Rationale, aims, and objectives
Uncertainty is a complex and constant phenomenon in clinical practice. How medical students recognize and respond to uncertainty impacts on their well‐being, career choices, and attitudes towards patients. It has been suggested that curricula should do more to prepare medical students for an uncertain world. In order to teach medical students about uncertainty, we need to understand how uncertainty has been conceptualized in the literature to date. The aim of this article is to explore existing models of uncertainty and to develop a framework of clinical uncertainty to aid medical education.
Method
A scoping literature review was performed to identify conceptual models of uncertainty in healthcare. Content and inductive analyses were performed to explore three dimensions of clinical uncertainty: sources of uncertainty, subjective influencers and responses to uncertainty.
Results
Nine hundred one references were identified using our search strategy, of which, 24 met our inclusion criteria.
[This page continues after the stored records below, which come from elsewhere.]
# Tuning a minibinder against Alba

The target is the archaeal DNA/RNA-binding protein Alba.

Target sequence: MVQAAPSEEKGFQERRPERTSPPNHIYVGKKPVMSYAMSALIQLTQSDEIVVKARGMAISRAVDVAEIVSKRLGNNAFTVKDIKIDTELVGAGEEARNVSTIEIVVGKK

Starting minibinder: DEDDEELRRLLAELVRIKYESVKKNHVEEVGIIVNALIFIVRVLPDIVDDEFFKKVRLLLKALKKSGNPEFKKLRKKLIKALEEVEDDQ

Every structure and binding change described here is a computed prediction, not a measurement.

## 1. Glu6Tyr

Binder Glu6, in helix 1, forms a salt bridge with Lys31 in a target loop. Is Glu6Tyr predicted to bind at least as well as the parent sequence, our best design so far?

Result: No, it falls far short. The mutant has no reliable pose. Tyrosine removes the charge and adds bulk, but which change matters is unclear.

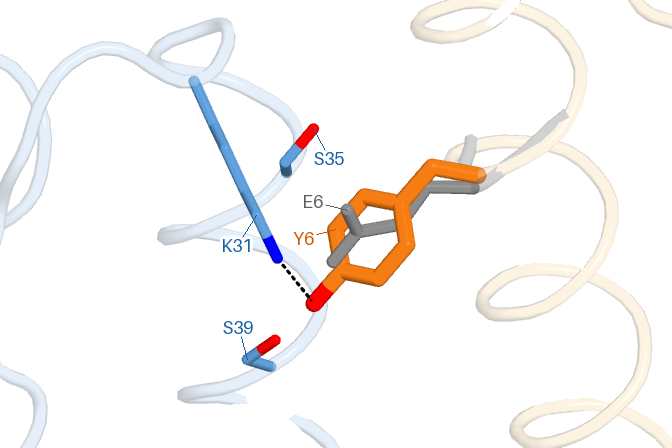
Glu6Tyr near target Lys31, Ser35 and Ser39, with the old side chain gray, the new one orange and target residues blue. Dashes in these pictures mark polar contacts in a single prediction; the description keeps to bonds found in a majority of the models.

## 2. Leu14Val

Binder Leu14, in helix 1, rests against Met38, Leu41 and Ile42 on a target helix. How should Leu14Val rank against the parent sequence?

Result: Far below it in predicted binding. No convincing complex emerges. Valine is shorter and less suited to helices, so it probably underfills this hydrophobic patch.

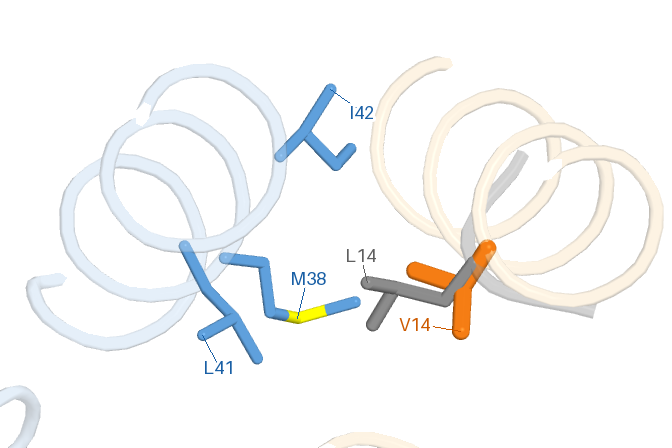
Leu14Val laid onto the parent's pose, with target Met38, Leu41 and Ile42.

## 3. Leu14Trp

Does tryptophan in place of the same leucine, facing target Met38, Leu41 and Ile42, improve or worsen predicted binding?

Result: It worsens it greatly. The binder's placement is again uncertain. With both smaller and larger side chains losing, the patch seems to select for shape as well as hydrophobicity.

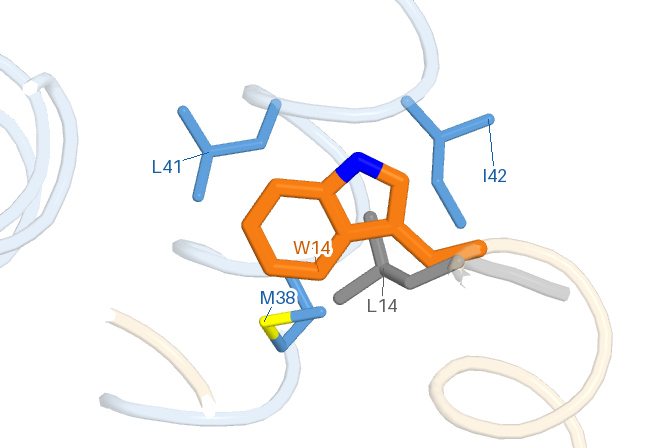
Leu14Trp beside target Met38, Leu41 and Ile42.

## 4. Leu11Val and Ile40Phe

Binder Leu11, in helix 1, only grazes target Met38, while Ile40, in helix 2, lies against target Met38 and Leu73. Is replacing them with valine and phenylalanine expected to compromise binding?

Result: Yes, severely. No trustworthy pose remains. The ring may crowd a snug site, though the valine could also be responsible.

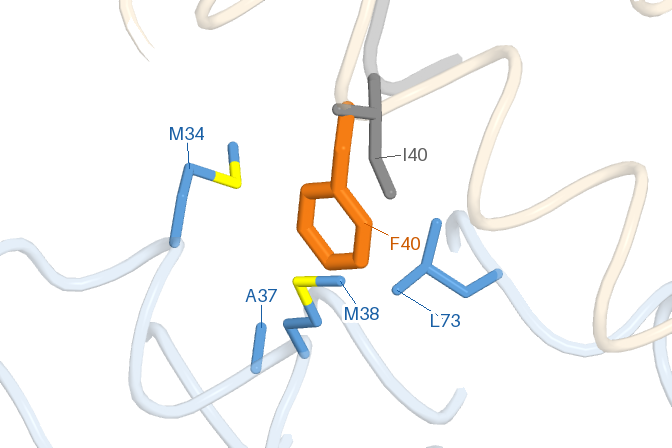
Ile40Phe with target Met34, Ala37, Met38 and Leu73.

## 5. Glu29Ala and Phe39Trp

It was possible to classify these conceptual models using one or more of three dimensions of uncertainty; sources, subjective influencers, and responses. Exploration and further classification of these dimensions led to the development of a framework of uncertainty for medical education.
Conclusion
The developed framework of clinical uncertainty highlights sources, subjective influencers, responses to uncertainty, and the dynamic relationship among these elements. Our framework illustrates the different aspects of knowledge as a source of uncertainty and how to distinguish between those aspects. Our framework highlights the complexity of sources of uncertainty, especially when including uncertainty arising from relationships and systems. These sources can occur in combination. Our framework is also novel in how it describes the impact of influencers such as personal characteristics, experience, and affect on perceptions of and responses to uncertainty. This framework can be used by educators and curricula developers to help understand and teach about clinical uncertainty.